Anyway, I know plenty of kids who had great results without tests this last year. Maybe harder to know what’s up for next year but each school will handle it differently. Like I think I already mentioned, I would read each school’s test optional policy very carefully.
I agree. Kids at our competitive high school enroll in top colleges way down into the class. These kids are prepared for college and AOs know that.
Yes, that is the point I was making. If your school does not rank at all, it is better to be at the top of a regular school than somewhere other than top when rank can’t be delineated. These weren’t my words, but the AOs… And it was just a comment on the admissions process when looking at the same record with a rank and without, not in the intrinsic value of a more challenging education.
Yes, a lot of kids did well who wouldn’t have had those choices in a normal year, so I can see why they are happy.
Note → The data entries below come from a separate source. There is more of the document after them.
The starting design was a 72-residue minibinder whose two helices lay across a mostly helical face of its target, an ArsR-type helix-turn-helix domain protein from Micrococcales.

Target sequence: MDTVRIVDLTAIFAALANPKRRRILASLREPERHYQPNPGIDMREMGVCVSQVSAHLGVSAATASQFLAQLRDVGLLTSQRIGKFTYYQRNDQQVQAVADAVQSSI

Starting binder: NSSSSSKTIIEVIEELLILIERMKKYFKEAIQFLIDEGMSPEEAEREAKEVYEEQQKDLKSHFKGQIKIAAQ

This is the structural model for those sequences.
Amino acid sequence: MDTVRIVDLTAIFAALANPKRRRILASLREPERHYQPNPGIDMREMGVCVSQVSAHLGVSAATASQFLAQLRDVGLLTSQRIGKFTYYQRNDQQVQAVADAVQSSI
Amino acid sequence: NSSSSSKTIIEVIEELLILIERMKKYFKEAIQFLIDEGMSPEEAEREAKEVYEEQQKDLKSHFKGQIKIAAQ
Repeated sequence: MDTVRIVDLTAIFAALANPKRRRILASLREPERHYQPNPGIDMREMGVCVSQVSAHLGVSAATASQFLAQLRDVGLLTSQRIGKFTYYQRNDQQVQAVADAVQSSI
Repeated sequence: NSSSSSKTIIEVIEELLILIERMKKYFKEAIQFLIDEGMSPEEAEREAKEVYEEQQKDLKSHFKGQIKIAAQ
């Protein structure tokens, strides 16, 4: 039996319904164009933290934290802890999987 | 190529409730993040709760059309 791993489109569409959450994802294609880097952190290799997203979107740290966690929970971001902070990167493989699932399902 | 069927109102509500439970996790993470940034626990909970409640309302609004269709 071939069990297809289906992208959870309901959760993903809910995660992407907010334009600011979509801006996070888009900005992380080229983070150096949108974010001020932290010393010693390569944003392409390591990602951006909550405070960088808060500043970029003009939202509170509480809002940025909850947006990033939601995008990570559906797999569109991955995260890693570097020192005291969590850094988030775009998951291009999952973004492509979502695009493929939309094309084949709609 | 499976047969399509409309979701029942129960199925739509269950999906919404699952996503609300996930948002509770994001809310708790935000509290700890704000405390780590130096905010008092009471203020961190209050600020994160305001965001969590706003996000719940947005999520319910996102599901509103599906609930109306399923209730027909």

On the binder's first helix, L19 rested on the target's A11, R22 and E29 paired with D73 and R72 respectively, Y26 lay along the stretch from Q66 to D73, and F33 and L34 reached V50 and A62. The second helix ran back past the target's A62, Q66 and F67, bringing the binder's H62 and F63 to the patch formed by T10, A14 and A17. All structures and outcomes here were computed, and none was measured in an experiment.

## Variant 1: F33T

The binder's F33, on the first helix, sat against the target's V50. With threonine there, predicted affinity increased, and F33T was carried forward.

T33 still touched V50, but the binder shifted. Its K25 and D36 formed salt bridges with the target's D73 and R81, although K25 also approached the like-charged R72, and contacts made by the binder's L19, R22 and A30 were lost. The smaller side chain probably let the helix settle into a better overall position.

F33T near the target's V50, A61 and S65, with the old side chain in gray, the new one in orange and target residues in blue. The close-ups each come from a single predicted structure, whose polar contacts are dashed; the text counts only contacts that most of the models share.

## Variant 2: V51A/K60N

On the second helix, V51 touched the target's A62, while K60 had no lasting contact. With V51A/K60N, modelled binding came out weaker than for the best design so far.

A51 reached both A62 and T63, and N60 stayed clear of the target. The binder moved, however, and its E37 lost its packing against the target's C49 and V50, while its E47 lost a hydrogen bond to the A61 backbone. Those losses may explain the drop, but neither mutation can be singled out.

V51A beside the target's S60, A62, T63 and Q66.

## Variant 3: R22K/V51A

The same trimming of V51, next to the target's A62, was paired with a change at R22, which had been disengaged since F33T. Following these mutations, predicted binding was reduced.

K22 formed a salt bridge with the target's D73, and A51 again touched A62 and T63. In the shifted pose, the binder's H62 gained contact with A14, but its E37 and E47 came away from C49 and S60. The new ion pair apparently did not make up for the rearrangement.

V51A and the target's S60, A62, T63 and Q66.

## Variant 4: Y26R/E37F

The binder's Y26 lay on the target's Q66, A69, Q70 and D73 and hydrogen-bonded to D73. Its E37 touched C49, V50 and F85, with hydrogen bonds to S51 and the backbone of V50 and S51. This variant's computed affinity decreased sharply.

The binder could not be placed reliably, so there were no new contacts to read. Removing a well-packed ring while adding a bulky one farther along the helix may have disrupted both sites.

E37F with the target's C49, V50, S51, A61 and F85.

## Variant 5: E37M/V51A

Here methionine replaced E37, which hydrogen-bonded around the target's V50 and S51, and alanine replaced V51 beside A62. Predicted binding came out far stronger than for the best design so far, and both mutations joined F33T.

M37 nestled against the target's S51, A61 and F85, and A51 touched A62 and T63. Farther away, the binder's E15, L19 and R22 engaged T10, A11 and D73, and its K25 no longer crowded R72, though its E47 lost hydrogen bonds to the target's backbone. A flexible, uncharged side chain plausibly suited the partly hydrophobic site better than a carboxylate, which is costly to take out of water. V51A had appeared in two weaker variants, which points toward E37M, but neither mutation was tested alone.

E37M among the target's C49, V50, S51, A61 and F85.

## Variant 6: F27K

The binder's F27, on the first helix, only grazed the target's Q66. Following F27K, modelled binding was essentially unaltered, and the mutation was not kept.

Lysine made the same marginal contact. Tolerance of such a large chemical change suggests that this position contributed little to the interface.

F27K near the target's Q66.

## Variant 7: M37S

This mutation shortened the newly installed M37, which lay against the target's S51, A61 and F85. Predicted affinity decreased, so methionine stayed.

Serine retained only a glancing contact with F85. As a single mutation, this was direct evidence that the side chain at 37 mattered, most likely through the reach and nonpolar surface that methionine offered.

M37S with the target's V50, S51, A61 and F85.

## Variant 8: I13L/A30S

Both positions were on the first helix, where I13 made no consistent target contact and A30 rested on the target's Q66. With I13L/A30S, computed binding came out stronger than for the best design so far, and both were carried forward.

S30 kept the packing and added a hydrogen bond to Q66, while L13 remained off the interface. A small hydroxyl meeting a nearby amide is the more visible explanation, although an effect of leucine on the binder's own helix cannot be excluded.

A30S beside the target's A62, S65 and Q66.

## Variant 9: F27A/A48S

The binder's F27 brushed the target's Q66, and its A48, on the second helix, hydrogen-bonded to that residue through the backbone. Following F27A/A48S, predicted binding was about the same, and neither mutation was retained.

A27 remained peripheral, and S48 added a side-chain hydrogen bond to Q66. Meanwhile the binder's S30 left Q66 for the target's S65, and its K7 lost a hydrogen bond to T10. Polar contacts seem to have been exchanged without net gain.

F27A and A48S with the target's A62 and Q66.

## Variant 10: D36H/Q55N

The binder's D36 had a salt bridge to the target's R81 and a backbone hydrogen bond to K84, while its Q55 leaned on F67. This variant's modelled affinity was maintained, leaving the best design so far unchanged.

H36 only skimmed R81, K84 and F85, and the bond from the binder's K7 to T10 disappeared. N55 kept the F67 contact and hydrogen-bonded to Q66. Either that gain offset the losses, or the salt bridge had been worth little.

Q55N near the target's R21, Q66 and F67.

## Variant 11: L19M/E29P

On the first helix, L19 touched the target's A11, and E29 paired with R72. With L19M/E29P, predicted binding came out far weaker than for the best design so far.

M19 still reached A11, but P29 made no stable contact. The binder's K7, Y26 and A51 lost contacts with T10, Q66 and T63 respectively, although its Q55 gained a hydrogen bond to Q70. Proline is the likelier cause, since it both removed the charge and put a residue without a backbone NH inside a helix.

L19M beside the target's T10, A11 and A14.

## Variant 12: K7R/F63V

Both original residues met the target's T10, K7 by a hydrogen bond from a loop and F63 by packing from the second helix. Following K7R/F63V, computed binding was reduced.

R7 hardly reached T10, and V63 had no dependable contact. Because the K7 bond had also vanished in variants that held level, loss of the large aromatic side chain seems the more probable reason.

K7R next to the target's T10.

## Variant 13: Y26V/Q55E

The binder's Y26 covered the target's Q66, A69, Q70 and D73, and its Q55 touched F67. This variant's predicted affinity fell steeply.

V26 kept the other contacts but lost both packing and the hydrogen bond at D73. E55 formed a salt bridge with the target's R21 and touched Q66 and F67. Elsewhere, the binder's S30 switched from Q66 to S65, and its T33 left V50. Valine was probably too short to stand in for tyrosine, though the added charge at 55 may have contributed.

Unfortunately, standardized tests are the ONLY standardized thing in the whole process, and people want to get rid of them in favor of subjective things like essays, which could be written by anyone. That’s great that you find the ACT to be easy, but the results show that the vast majority of students don’t, and I don’t think 95% of the population are ‘bad test takers’. Incidentally, processing speed correlates with and contributes to intelligence and performance, so it doesn’t make sense to discount the value of that. Kids who do poorly on the ACT (because of slower processing or whatever) can take the SAT. But at the end of the day, it is what it is and colleges are leaning more and more toward test optional because they can be more subjective in the whole process (which leads to more reliance on variables like ‘feeder high schools’ etc.). I’m happy to be done with it all at this point!